United States Under Secretary of the Air Force
- In office 1997–1999
- President: Bill Clinton
- Preceded by: Rudy de Leon
- Succeeded by: Carol A. DiBattiste

Personal details
- Born: Frederick Whitten Peters August 20, 1946 (age 79) Omaha, Nebraska, U.S.
- Party: Democratic
- Education: Harvard University (BA, JD) London School of Economics (MSc)

Military service
- Allegiance: United States
- Branch/service: United States Navy
- Years of service: 1969–1972
- Unit: Atlantic Fleet Intelligence

= F. Whitten Peters =

American lawyer

Frederick Whitten Peters (born August 20, 1946) is a District of Columbia lawyer and senior level public official. His law practice specializes in civil and criminal litigation including contract fraud, antitrust, tax and security cases. He has served in several key positions within the U.S. federal government, including as Secretary of the Air Force.

==Early life==
Before Peters had entered school, his family moved to Chicago, Illinois. He grew up and attended Lake Forest High School from 1960 to 1964 in a northern suburb of Chicago where his father had an architectural business. His father died when he was 13. Peters went on to earn a scholarship to Harvard University from the Harvard Club of Chicago. He graduated from Harvard magna cum laude with a bachelor of arts degree in government and economics in 1968.
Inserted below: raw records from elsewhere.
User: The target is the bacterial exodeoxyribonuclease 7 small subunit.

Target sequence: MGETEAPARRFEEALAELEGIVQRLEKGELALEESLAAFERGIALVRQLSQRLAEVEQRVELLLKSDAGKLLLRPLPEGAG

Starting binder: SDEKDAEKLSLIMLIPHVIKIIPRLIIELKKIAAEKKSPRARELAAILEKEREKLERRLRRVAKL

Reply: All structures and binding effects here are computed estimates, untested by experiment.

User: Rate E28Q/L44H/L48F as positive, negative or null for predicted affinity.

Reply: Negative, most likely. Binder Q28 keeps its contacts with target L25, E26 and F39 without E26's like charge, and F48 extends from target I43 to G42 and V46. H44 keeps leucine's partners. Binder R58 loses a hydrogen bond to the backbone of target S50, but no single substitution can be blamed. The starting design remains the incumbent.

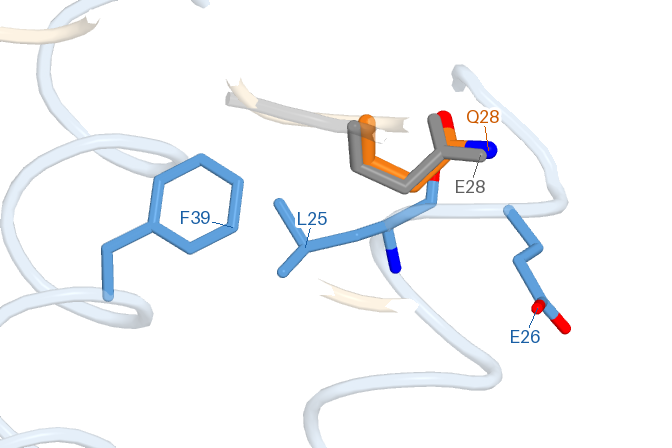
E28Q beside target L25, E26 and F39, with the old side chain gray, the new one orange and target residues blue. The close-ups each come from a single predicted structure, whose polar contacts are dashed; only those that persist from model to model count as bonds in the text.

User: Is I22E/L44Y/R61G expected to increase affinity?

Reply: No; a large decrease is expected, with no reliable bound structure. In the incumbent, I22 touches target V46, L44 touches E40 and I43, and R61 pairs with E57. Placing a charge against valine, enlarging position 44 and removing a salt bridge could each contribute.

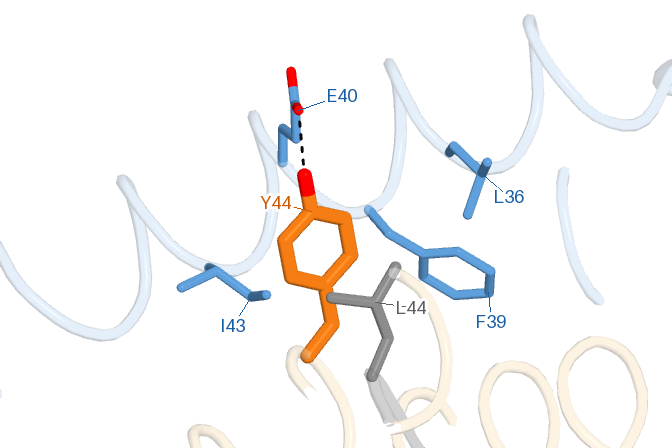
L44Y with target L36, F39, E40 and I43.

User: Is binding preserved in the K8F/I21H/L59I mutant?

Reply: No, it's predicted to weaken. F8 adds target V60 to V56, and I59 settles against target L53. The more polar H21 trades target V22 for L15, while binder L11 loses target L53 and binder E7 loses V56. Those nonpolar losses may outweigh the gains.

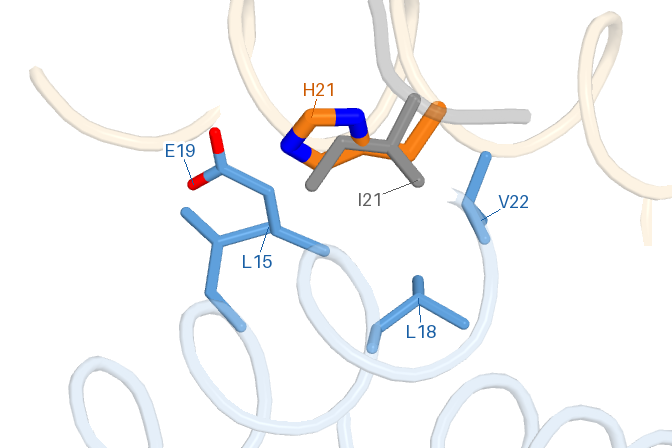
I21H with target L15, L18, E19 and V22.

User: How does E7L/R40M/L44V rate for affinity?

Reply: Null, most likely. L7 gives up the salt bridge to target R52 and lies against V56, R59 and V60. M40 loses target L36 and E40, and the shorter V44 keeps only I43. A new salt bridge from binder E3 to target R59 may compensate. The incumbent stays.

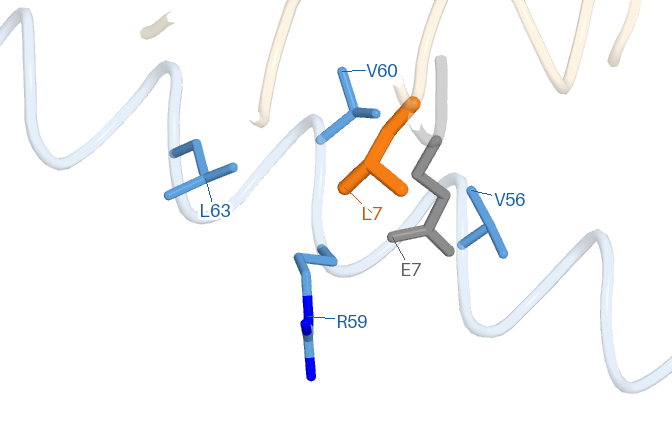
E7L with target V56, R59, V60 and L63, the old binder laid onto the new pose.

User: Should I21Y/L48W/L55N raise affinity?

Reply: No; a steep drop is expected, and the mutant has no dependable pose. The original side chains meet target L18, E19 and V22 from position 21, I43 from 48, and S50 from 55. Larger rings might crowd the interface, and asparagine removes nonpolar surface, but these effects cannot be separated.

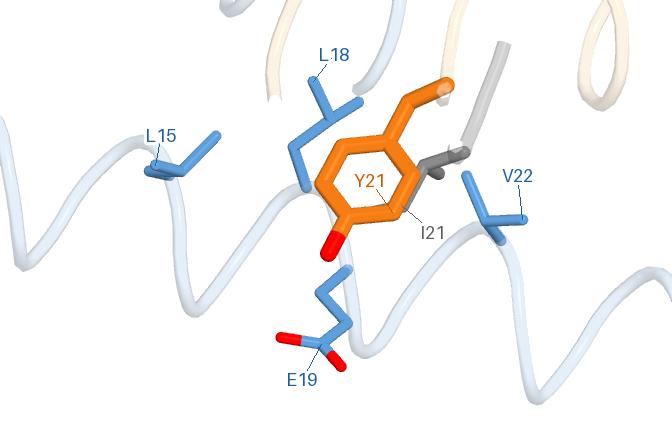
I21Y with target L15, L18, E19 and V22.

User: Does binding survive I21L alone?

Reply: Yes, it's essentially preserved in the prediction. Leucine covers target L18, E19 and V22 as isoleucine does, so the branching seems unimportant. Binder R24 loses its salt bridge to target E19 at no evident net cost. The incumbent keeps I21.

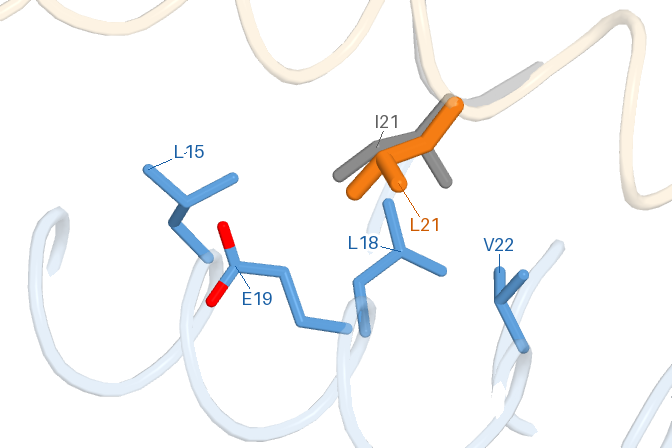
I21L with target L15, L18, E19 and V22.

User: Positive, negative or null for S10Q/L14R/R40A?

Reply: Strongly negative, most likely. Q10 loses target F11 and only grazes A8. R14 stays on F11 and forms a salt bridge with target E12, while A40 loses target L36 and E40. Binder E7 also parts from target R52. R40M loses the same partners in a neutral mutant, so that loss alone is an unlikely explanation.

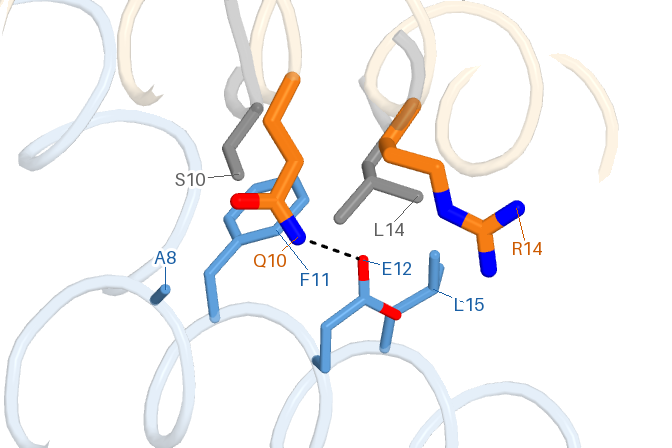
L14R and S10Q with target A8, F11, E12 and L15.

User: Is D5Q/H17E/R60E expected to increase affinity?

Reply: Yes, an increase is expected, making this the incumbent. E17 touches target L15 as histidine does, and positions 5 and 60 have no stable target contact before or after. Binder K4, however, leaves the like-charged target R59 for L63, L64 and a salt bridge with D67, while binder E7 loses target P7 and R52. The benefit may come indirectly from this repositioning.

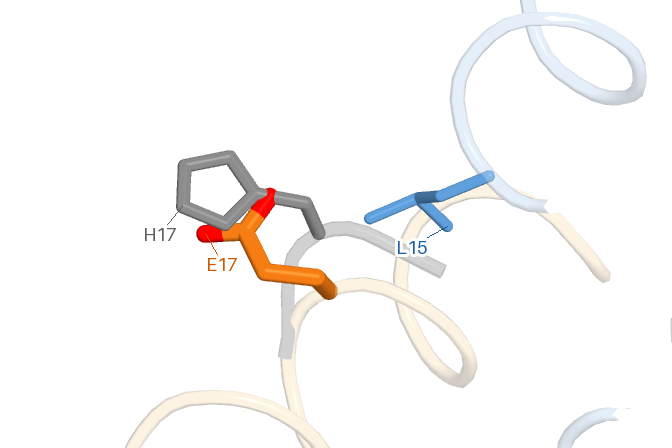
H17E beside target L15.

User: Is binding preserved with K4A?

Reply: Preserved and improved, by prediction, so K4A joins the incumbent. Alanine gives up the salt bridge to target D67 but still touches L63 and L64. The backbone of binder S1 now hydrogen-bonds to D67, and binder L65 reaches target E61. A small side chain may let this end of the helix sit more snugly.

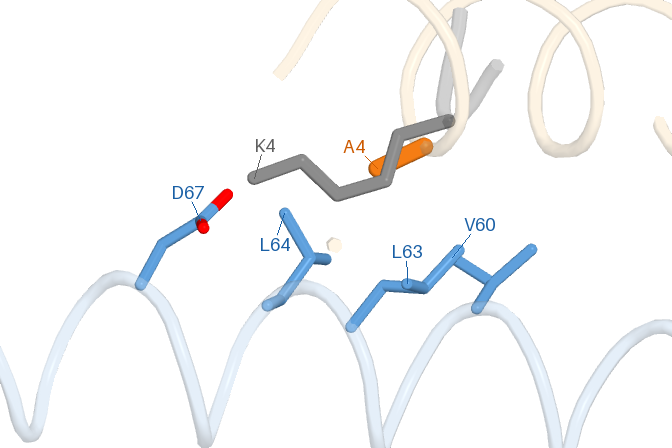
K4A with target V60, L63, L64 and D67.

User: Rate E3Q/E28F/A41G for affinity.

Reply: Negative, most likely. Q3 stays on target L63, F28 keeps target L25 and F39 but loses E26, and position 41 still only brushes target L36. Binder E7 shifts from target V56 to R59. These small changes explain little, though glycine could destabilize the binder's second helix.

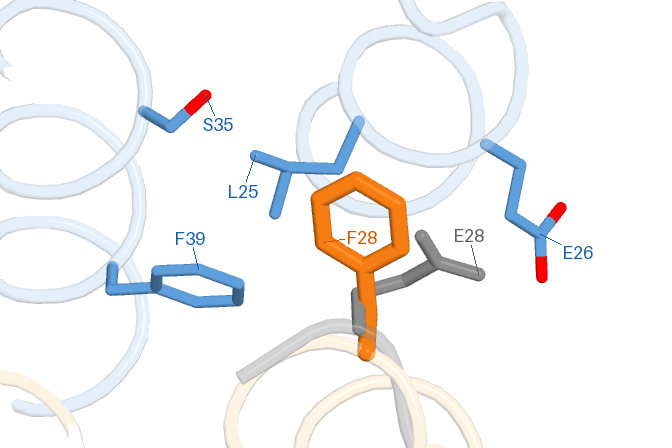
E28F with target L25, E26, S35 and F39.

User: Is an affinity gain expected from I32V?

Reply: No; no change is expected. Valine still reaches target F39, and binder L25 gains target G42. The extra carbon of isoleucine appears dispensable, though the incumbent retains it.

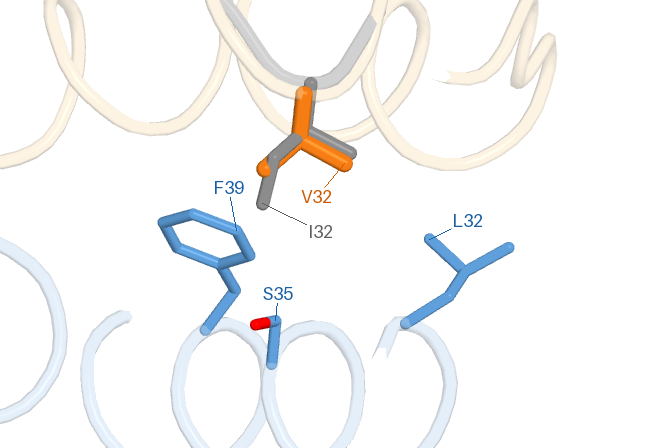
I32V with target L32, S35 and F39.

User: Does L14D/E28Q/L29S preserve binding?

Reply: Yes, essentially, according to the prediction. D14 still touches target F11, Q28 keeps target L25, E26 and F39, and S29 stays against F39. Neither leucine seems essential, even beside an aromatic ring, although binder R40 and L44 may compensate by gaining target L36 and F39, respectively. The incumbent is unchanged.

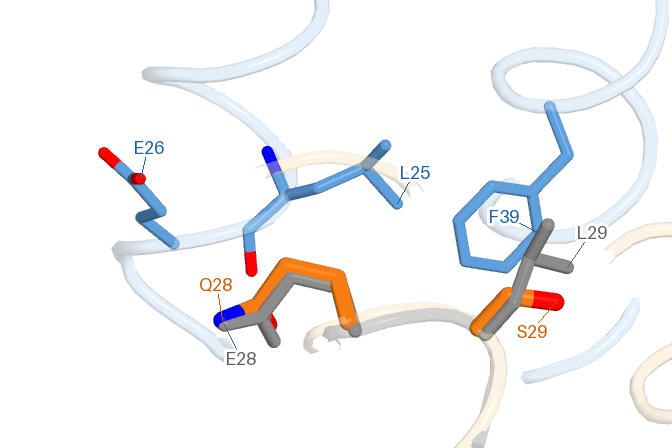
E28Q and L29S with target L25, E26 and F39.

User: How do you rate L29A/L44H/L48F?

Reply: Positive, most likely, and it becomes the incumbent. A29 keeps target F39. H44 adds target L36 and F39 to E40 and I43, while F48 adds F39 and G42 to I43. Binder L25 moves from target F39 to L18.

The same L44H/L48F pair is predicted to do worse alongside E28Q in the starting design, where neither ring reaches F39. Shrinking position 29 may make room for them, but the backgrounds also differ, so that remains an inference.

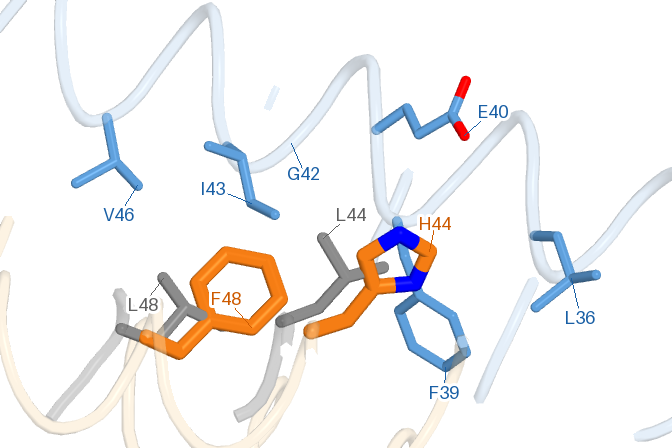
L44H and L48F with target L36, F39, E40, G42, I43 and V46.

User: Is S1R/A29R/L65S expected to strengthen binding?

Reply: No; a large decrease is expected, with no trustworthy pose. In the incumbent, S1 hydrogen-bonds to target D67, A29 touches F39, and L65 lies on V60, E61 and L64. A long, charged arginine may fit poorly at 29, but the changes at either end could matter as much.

In 1969, Peters joined the United States Navy, and earned distinguished graduate honors from the Navy Officer Candidate School in Newport, Rhode Island. Because of his computer training at Harvard, he was assigned to the Atlantic Fleet Intelligence Center in Norfolk, Virginia, where he ran the computer systems division. The sensitive nature of the information he handled at the Norfolk intelligence center prevented him from assignment to a war zone and prohibited him from traveling to a number of foreign countries for 10 years following the assignment. While he was there, the intelligence center received a meritorious unit citation for discovering Russian-built submarine pens in Cuba.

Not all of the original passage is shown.